Focus on a few stellar case studies you can really explain, not a mile long roster.
Most tech freelancers do best with a hybrid approach. Lead with 2–3 deep case studies that show problem, approach, metrics, and impact, then add 4–6 broader work samples to demonstrate range. A clean client list helps establish credibility without clutter.
Think about who you want reading the portfolio. If you are chasing product teams, focus on projects where you improved a metric like faster onboarding or lower latency and back it with a short case study that spells out the before after your process and the numbers. For the rest of your work samples, keep captions tight and skimmable with just enough context to see the value. Organize sections clearly a Case Studies hub for the deep dives a Work Samples gallery for breadth and a Client List with industries so readers see you have worked with relevant players. Finally let your freelance portfolio tell a story not a laundry list quality over quantity wins trust.

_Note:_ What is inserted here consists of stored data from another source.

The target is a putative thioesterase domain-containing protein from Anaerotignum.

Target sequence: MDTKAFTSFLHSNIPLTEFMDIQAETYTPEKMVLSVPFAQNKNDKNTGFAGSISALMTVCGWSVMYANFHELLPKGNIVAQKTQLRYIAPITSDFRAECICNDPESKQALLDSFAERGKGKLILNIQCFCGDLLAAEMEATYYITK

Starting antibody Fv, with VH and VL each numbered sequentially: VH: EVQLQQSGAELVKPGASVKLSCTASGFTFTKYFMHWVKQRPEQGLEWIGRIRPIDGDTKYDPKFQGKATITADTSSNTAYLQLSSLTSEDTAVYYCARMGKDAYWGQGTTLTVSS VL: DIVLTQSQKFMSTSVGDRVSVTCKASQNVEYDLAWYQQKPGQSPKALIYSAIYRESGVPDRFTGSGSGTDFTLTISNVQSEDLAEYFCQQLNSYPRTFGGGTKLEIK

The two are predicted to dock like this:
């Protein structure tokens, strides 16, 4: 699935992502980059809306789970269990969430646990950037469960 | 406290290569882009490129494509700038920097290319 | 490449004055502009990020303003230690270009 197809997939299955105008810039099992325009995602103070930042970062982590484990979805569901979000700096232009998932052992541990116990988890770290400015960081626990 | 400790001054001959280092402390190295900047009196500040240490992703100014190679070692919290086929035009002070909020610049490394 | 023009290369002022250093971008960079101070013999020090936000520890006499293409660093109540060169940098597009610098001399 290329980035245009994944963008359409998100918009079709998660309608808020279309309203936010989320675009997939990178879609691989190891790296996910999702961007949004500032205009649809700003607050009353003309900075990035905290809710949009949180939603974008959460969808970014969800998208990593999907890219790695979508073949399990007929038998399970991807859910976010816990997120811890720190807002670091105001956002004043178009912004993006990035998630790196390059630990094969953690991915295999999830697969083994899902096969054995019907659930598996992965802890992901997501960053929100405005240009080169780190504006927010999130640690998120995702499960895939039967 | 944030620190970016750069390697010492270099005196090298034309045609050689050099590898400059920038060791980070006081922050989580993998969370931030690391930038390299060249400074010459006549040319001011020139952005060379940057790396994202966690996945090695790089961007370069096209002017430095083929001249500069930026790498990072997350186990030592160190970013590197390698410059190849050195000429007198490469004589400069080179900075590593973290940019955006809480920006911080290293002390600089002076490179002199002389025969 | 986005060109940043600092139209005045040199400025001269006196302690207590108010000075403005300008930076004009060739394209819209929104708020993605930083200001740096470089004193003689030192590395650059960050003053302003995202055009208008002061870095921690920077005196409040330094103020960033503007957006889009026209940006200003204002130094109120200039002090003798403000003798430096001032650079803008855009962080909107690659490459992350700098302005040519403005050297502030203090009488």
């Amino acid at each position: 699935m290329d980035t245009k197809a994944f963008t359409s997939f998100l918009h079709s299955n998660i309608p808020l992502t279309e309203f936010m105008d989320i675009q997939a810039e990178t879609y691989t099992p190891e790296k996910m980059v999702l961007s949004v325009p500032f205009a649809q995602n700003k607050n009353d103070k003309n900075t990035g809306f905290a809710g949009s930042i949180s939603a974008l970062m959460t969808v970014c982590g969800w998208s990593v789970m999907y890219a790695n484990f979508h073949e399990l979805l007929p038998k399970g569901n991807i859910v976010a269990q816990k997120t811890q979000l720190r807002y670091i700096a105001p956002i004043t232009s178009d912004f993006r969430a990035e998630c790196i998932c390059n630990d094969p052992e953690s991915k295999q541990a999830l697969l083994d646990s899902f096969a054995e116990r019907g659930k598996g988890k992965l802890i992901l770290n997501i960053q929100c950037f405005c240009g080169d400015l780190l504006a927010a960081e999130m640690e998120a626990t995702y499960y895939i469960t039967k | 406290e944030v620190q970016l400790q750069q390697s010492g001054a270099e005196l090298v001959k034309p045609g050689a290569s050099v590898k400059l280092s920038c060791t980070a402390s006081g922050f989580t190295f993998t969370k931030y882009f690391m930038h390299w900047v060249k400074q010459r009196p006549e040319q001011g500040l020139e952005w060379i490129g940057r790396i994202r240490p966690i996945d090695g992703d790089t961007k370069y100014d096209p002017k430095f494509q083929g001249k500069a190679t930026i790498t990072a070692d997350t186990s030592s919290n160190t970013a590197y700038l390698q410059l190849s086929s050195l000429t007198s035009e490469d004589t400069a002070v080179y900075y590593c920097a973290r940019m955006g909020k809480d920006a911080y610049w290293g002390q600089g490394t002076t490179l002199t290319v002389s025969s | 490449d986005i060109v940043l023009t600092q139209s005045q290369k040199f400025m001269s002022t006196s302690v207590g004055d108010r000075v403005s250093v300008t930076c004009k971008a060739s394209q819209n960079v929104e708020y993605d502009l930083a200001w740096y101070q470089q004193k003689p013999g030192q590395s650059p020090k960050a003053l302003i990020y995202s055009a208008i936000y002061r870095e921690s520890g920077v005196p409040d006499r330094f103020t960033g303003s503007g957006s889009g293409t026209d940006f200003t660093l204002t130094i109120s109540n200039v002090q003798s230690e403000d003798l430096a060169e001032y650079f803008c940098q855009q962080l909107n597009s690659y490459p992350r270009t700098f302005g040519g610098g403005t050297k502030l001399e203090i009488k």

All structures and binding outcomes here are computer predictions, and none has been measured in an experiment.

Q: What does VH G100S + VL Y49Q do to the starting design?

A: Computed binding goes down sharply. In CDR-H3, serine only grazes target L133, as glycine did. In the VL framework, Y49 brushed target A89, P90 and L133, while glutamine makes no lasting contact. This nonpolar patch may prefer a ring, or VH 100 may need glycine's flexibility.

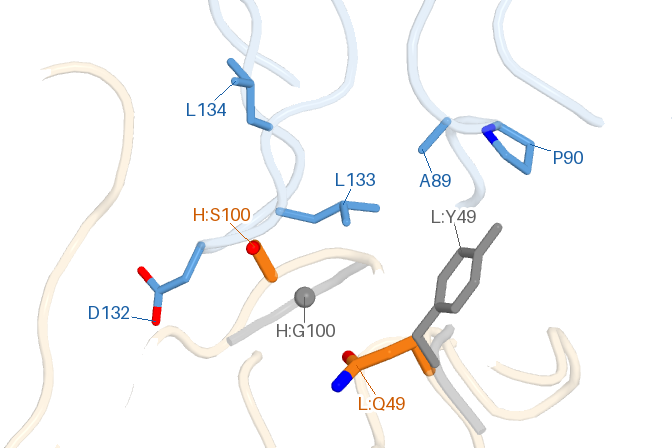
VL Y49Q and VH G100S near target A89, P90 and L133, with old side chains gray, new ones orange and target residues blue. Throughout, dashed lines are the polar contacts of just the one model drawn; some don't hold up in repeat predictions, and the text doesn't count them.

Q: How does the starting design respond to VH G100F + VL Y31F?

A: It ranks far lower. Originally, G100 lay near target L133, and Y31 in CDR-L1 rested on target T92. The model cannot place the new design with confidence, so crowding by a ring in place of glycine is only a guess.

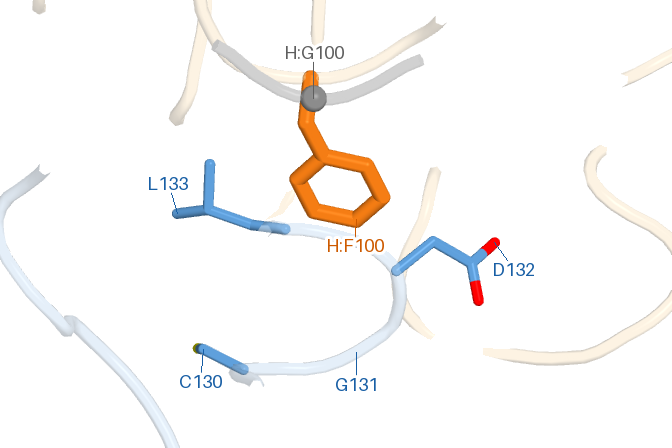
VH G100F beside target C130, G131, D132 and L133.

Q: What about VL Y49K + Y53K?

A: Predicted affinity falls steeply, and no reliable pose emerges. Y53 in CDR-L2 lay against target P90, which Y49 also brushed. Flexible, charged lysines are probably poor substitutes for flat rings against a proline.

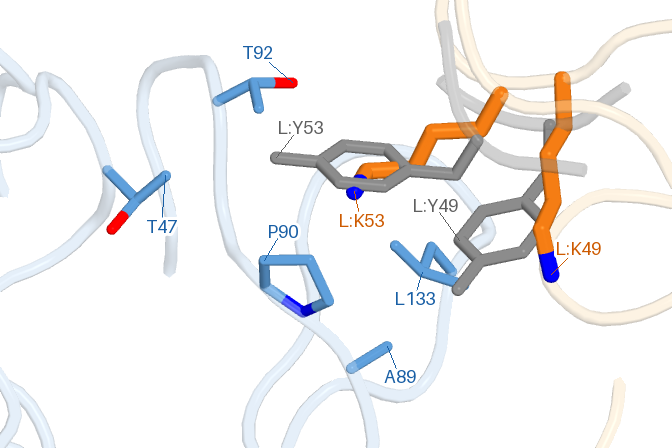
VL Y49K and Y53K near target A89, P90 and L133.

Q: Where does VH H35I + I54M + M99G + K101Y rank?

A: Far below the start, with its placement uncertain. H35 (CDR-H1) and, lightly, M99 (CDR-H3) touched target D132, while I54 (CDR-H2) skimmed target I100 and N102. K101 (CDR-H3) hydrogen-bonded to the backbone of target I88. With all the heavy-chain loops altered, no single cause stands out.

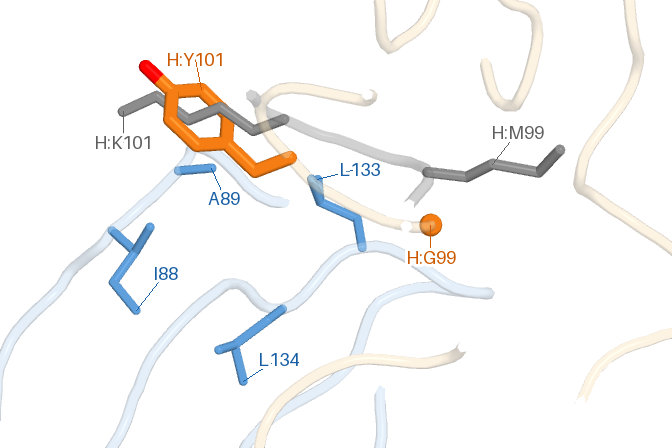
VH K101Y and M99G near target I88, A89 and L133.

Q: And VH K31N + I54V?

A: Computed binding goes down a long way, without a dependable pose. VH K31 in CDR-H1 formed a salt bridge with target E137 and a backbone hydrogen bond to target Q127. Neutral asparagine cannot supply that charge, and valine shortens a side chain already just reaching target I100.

Here is a practical take you can actually apply without overthinking it. The core question of wide versus deep comes down to who is likely to hire you. In the tech freelancing world a portfolio opens with 2–4 high impact case studies each one clearly stating the problem your approach the metrics and the business or user outcome tells a stronger story than a long list of random gigs. After the deep dives sprinkle in a handful of additional work samples that illustrate breadth platforms or tech stacks without turning the page into a wall of text. Make sure you include a client list or at least a set of logos and industries so readers see relevance and credibility. Structurally aim for clarity over cleverness. A landing page with Case Studies Work Samples and Client List sections plus a short About and contact keeps the experience fast to scan. Use consistent captions project name role tech challenge result and a one sentence takeaway. If you have measurable results dont shy away from numbers. Visuals help too when you can show dashboards product flows or code excerpts in a non intimidating way. When you are tailoring your portfolio for tech clients consider a short executive summary at the top that highlights the kinds of problems you solve such as scaling systems improving UX streaming data APIs security etc. A quick two sentence blurb per case study is enough if you keep the full story in the linked case study page. Make the site mobile friendly and fast a slow site loses attention fast. Finally ask a few trusted peers or potential clients to review the portfolio and give you feedback on what they would like to see first. The goal is to make it easy for a client to say yes based on evidence not vibes.